What you have to do -> A faithful copy of every entry is the goal; keep the images out of it.

Records for this task ->
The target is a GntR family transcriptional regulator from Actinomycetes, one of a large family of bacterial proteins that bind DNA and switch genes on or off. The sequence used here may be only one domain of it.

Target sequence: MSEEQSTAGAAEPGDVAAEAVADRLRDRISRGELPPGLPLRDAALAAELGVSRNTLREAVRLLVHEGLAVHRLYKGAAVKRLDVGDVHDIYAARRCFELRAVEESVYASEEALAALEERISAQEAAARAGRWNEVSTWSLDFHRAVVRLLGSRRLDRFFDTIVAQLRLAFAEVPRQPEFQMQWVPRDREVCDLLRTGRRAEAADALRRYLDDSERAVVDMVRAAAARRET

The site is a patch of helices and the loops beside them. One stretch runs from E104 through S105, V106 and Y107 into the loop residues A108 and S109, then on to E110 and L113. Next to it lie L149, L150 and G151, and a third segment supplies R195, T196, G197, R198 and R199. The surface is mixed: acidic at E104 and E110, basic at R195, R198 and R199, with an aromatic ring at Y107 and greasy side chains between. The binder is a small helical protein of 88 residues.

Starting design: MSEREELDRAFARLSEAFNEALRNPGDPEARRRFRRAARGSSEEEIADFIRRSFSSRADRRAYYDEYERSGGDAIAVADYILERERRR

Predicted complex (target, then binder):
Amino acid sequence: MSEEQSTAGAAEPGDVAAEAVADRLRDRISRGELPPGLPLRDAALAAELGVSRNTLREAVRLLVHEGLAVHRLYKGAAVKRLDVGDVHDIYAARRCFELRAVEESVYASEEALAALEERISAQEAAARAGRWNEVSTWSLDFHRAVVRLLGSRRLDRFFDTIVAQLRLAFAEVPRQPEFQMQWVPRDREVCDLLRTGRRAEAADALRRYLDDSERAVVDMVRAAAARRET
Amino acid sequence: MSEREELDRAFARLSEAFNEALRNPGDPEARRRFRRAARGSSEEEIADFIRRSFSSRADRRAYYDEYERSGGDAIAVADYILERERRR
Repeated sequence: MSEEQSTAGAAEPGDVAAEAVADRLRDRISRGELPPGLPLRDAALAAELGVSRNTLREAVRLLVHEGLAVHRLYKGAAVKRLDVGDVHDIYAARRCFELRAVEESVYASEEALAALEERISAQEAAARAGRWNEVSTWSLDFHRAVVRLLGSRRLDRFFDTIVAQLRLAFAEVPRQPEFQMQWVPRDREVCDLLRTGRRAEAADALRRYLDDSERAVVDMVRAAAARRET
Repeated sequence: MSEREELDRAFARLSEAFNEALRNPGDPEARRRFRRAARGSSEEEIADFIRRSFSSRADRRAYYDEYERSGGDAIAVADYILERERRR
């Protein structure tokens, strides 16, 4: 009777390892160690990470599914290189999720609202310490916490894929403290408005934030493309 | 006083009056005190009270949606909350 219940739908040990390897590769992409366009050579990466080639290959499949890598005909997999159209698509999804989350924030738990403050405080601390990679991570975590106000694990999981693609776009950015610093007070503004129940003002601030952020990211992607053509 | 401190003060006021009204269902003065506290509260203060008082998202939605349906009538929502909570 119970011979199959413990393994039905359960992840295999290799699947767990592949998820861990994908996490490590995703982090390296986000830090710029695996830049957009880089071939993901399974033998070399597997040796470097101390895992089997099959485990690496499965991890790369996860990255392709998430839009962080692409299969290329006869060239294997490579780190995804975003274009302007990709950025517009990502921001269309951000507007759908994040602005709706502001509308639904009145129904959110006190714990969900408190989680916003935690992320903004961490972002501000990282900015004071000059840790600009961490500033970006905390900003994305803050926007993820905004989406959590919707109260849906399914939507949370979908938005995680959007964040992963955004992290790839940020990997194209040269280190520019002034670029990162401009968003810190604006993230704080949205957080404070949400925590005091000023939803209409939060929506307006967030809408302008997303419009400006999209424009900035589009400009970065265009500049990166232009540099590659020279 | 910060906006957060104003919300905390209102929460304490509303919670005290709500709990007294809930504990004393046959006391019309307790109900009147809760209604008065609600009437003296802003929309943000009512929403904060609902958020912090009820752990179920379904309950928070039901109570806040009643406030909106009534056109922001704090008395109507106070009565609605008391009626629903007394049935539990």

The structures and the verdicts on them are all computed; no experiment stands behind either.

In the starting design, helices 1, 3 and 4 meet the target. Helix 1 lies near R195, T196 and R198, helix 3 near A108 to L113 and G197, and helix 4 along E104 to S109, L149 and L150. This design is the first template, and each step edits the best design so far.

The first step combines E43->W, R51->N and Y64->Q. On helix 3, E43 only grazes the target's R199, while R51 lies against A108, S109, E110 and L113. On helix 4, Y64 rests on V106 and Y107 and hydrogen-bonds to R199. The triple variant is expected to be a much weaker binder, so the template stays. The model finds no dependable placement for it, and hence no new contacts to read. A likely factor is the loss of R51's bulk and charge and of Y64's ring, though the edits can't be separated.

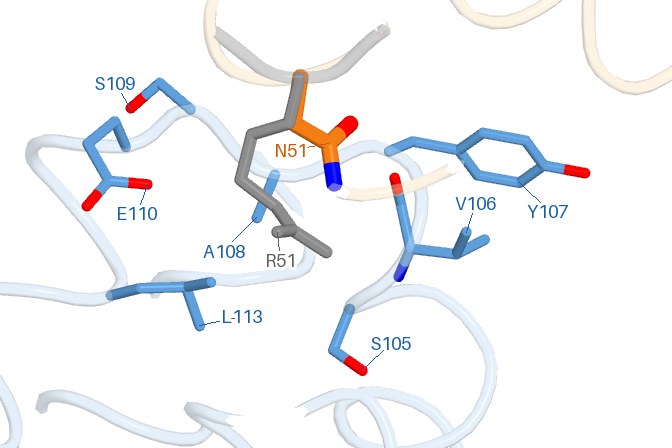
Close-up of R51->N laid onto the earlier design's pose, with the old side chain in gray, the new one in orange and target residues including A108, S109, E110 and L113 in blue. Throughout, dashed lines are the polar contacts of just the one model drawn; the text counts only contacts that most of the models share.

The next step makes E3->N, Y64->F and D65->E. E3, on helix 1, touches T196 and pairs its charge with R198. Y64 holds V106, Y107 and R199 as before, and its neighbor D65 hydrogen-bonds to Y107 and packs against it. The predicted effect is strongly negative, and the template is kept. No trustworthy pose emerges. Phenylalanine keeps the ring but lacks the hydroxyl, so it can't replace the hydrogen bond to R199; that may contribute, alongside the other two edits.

Solution for this exercise ->
The target is a GntR family transcriptional regulator from Actinomycetes, one of a large family of bacterial proteins that bind DNA and switch genes on or off. The sequence used here may be only one domain of it.

Target sequence: MSEEQSTAGAAEPGDVAAEAVADRLRDRISRGELPPGLPLRDAALAAELGVSRNTLREAVRLLVHEGLAVHRLYKGAAVKRLDVGDVHDIYAARRCFELRAVEESVYASEEALAALEERISAQEAAARAGRWNEVSTWSLDFHRAVVRLLGSRRLDRFFDTIVAQLRLAFAEVPRQPEFQMQWVPRDREVCDLLRTGRRAEAADALRRYLDDSERAVVDMVRAAAARRET

The site is a patch of helices and the loops beside them. One stretch runs from E104 through S105, V106 and Y107 into the loop residues A108 and S109, then on to E110 and L113. Next to it lie L149, L150 and G151, and a third segment supplies R195, T196, G197, R198 and R199. The surface is mixed: acidic at E104 and E110, basic at R195, R198 and R199, with an aromatic ring at Y107 and greasy side chains between. The binder is a small helical protein of 88 residues.

Starting design: MSEREELDRAFARLSEAFNEALRNPGDPEARRRFRRAARGSSEEEIADFIRRSFSSRADRRAYYDEYERSGGDAIAVADYILERERRR

Predicted complex (target, then binder):
Amino acid sequence: MSEEQSTAGAAEPGDVAAEAVADRLRDRISRGELPPGLPLRDAALAAELGVSRNTLREAVRLLVHEGLAVHRLYKGAAVKRLDVGDVHDIYAARRCFELRAVEESVYASEEALAALEERISAQEAAARAGRWNEVSTWSLDFHRAVVRLLGSRRLDRFFDTIVAQLRLAFAEVPRQPEFQMQWVPRDREVCDLLRTGRRAEAADALRRYLDDSERAVVDMVRAAAARRET
Amino acid sequence: MSEREELDRAFARLSEAFNEALRNPGDPEARRRFRRAARGSSEEEIADFIRRSFSSRADRRAYYDEYERSGGDAIAVADYILERERRR
Repeated sequence: MSEEQSTAGAAEPGDVAAEAVADRLRDRISRGELPPGLPLRDAALAAELGVSRNTLREAVRLLVHEGLAVHRLYKGAAVKRLDVGDVHDIYAARRCFELRAVEESVYASEEALAALEERISAQEAAARAGRWNEVSTWSLDFHRAVVRLLGSRRLDRFFDTIVAQLRLAFAEVPRQPEFQMQWVPRDREVCDLLRTGRRAEAADALRRYLDDSERAVVDMVRAAAARRET
Repeated sequence: MSEREELDRAFARLSEAFNEALRNPGDPEARRRFRRAARGSSEEEIADFIRRSFSSRADRRAYYDEYERSGGDAIAVADYILERERRR
């Protein structure tokens, strides 16, 4: 009777390892160690990470599914290189999720609202310490916490894929403290408005934030493309 | 006083009056005190009270949606909350 219940739908040990390897590769992409366009050579990466080639290959499949890598005909997999159209698509999804989350924030738990403050405080601390990679991570975590106000694990999981693609776009950015610093007070503004129940003002601030952020990211992607053509 | 401190003060006021009204269902003065506290509260203060008082998202939605349906009538929502909570 119970011979199959413990393994039905359960992840295999290799699947767990592949998820861990994908996490490590995703982090390296986000830090710029695996830049957009880089071939993901399974033998070399597997040796470097101390895992089997099959485990690496499965991890790369996860990255392709998430839009962080692409299969290329006869060239294997490579780190995804975003274009302007990709950025517009990502921001269309951000507007759908994040602005709706502001509308639904009145129904959110006190714990969900408190989680916003935690992320903004961490972002501000990282900015004071000059840790600009961490500033970006905390900003994305803050926007993820905004989406959590919707109260849906399914939507949370979908938005995680959007964040992963955004992290790839940020990997194209040269280190520019002034670029990162401009968003810190604006993230704080949205957080404070949400925590005091000023939803209409939060929506307006967030809408302008997303419009400006999209424009900035589009400009970065265009500049990166232009540099590659020279 | 910060906006957060104003919300905390209102929460304490509303919670005290709500709990007294809930504990004393046959006391019309307790109900009147809760209604008065609600009437003296802003929309943000009512929403904060609902958020912090009820752990179920379904309950928070039901109570806040009643406030909106009534056109922001704090008395109507106070009565609605008391009626629903007394049935539990």

The structures and the verdicts on them are all computed; no experiment stands behind either.

In the starting design, helices 1, 3 and 4 meet the target. Helix 1 lies near R195, T196 and R198, helix 3 near A108 to L113 and G197, and helix 4 along E104 to S109, L149 and L150. This design is the first template, and each step edits the best design so far.

The first step combines E43->W, R51->N and Y64->Q. On helix 3, E43 only grazes the target's R199, while R51 lies against A108, S109, E110 and L113. On helix 4, Y64 rests on V106 and Y107 and hydrogen-bonds to R199. The triple variant is expected to be a much weaker binder, so the template stays. The model finds no dependable placement for it, and hence no new contacts to read. A likely factor is the loss of R51's bulk and charge and of Y64's ring, though the edits can't be separated.

Close-up of R51->N laid onto the earlier design's pose, with the old side chain in gray, the new one in orange and target residues including A108, S109, E110 and L113 in blue. Throughout, dashed lines are the polar contacts of just the one model drawn; the text counts only contacts that most of the models share.

The next step makes E3->N, Y64->F and D65->E. E3, on helix 1, touches T196 and pairs its charge with R198. Y64 holds V106, Y107 and R199 as before, and its neighbor D65 hydrogen-bonds to Y107 and packs against it. The predicted effect is strongly negative, and the template is kept. No trustworthy pose emerges. Phenylalanine keeps the ring but lacks the hydroxyl, so it can't replace the hydrogen bond to R199; that may contribute, alongside the other two edits.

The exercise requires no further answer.